UCSF

The mammalian gut bacterial microbiome is increasingly recognized as a vital immune organ. Numerous studies in murine models implicate the gut bacterial microbiome not only as being required for the induction and maintenance of various important cellular mediators of immunity, but also as being capable of initiating and/or exacerbating states of chronic inflammation in the gut and the periphery. HIV infection and subsequent disease progression is driven by chronic inflammation, and is concomitantly characterized by a disruption within many mucosal cellular compartments involved in regulating gut microbial community composition, including Paneth cells, macrophages, dendritic cells, and Th17 cells. Previous work from our laboratory has shown a link between Th17 cell depletion and activity of the immunomodulatory enzyme indoleamine 2,3-dioxygenase (IDO1), which produces molecules known as kynurenines that can directly inhibit differentiation of Th17 cells in vitro and in vivo. However, a putative interaction between the gut microbiome and the constellation of immune disruptions in HIV, including chronic inflammation and mucosal immune disruption (perhaps involving the IDO1 pathway), had not yet been described. We hypothesized that HIV infection is associated with a shift in gut microbiome composition, and that this shift could potentiate further mucosal immune disruptions and the chronic inflammation that drives HIV disease progression.

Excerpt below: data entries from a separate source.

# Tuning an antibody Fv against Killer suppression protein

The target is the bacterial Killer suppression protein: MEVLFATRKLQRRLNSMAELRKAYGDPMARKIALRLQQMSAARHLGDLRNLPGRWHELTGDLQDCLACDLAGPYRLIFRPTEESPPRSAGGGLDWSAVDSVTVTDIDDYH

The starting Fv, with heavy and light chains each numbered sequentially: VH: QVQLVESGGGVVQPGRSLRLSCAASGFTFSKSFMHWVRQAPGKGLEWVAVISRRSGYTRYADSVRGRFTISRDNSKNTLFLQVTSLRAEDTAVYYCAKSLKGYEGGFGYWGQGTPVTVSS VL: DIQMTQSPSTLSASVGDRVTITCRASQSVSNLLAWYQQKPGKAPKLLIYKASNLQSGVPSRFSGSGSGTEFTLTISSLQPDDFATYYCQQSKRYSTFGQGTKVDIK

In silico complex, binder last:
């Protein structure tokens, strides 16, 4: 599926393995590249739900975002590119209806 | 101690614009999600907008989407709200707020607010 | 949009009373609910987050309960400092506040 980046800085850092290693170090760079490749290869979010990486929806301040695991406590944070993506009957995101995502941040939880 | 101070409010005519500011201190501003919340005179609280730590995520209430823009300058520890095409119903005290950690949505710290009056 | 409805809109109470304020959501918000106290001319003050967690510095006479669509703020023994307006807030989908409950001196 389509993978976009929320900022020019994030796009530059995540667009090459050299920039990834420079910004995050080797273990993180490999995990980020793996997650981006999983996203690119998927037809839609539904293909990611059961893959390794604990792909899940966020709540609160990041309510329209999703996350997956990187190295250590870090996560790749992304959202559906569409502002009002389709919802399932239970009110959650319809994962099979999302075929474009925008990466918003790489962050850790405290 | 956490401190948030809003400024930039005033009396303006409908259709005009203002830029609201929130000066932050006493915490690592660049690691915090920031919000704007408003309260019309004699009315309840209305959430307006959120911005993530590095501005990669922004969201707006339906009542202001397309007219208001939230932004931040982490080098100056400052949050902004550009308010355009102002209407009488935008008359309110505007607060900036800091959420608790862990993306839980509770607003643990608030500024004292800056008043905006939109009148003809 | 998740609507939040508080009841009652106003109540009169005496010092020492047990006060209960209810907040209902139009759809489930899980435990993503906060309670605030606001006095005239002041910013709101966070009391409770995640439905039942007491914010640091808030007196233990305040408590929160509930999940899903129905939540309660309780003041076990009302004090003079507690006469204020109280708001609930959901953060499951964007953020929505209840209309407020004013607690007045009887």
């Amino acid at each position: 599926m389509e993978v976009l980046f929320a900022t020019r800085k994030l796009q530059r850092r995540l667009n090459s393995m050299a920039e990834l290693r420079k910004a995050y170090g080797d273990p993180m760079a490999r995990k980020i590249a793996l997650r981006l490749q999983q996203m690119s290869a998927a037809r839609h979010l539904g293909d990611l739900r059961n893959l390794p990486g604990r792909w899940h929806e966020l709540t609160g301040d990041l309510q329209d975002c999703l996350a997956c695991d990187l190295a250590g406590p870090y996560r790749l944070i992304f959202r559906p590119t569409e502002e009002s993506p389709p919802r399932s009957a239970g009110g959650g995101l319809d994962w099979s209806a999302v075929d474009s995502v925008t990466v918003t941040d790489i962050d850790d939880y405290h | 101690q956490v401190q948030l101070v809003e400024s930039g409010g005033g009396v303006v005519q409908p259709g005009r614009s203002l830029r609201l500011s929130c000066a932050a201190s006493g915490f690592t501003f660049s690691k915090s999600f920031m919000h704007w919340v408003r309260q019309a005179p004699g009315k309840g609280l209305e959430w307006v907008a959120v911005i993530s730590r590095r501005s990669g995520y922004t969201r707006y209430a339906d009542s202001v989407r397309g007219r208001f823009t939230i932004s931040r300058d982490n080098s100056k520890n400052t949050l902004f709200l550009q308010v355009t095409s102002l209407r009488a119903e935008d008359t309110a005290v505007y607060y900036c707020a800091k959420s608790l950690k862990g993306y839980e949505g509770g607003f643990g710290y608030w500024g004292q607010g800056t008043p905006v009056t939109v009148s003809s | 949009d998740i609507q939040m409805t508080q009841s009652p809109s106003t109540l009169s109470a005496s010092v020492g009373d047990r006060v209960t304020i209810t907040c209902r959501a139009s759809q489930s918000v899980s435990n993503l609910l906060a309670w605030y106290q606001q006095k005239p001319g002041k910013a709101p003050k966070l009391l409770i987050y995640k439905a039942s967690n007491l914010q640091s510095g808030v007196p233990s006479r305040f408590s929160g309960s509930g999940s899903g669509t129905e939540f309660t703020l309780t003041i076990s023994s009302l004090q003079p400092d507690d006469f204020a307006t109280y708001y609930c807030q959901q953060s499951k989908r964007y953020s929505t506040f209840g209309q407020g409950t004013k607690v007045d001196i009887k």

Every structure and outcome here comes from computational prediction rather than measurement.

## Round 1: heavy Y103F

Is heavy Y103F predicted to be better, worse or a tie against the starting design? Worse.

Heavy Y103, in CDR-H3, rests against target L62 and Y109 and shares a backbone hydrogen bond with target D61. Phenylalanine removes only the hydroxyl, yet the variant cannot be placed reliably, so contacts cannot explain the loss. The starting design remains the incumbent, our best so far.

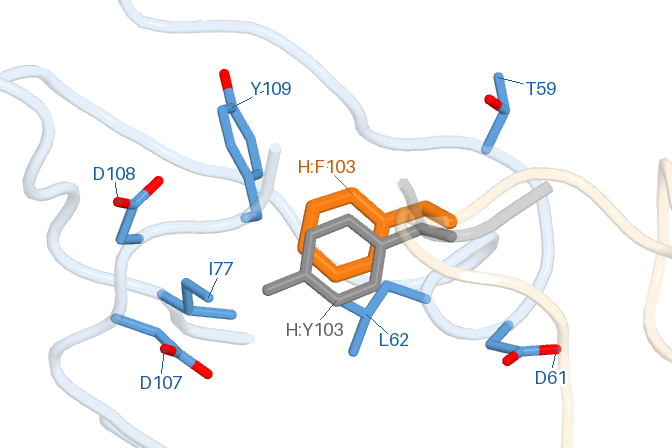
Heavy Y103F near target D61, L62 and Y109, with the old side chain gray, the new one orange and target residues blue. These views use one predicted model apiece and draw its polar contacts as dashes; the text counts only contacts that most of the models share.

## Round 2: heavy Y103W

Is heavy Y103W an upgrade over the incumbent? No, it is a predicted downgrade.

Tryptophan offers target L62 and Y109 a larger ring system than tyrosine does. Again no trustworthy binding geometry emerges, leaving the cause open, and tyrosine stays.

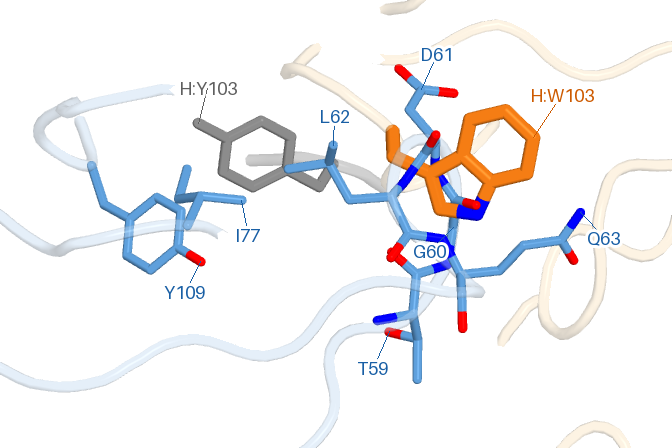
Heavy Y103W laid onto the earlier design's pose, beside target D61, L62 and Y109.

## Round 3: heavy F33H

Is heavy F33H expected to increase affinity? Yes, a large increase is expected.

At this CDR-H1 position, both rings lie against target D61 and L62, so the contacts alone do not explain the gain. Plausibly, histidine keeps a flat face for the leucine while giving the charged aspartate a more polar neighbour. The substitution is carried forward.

We profiled the gut mucosal-adherent microbiome of 32 human subjects at varying stages of HIV disease. We found that the microbiomes of untreated, infected individuals was significantly different from those that were uninfected, and the extent to which this microbiome differed was proportionally related to markers of chronic inflammation and mucosal immune disruption (IDO1 activity). Furthermore, we found that some gut bacterial taxa that were enriched in HIV infection correlated strongly and positively with IDO1 activity, and representative members of the top such correlate could directly produce kynurenines in vitro. We further sought to identify gut-resident bacteria that may inhibit IDO1 activity, and longitudinally profiled 12 rhesus macaques before and after SIV infection toward that end. We found that fecal abundance of Lactobacillus was negatively correlated with IDO1 activity, and macaques given a Lactobacillus-containing probiotic exhibited diminished IDO1 activity as measured in peripheral blood.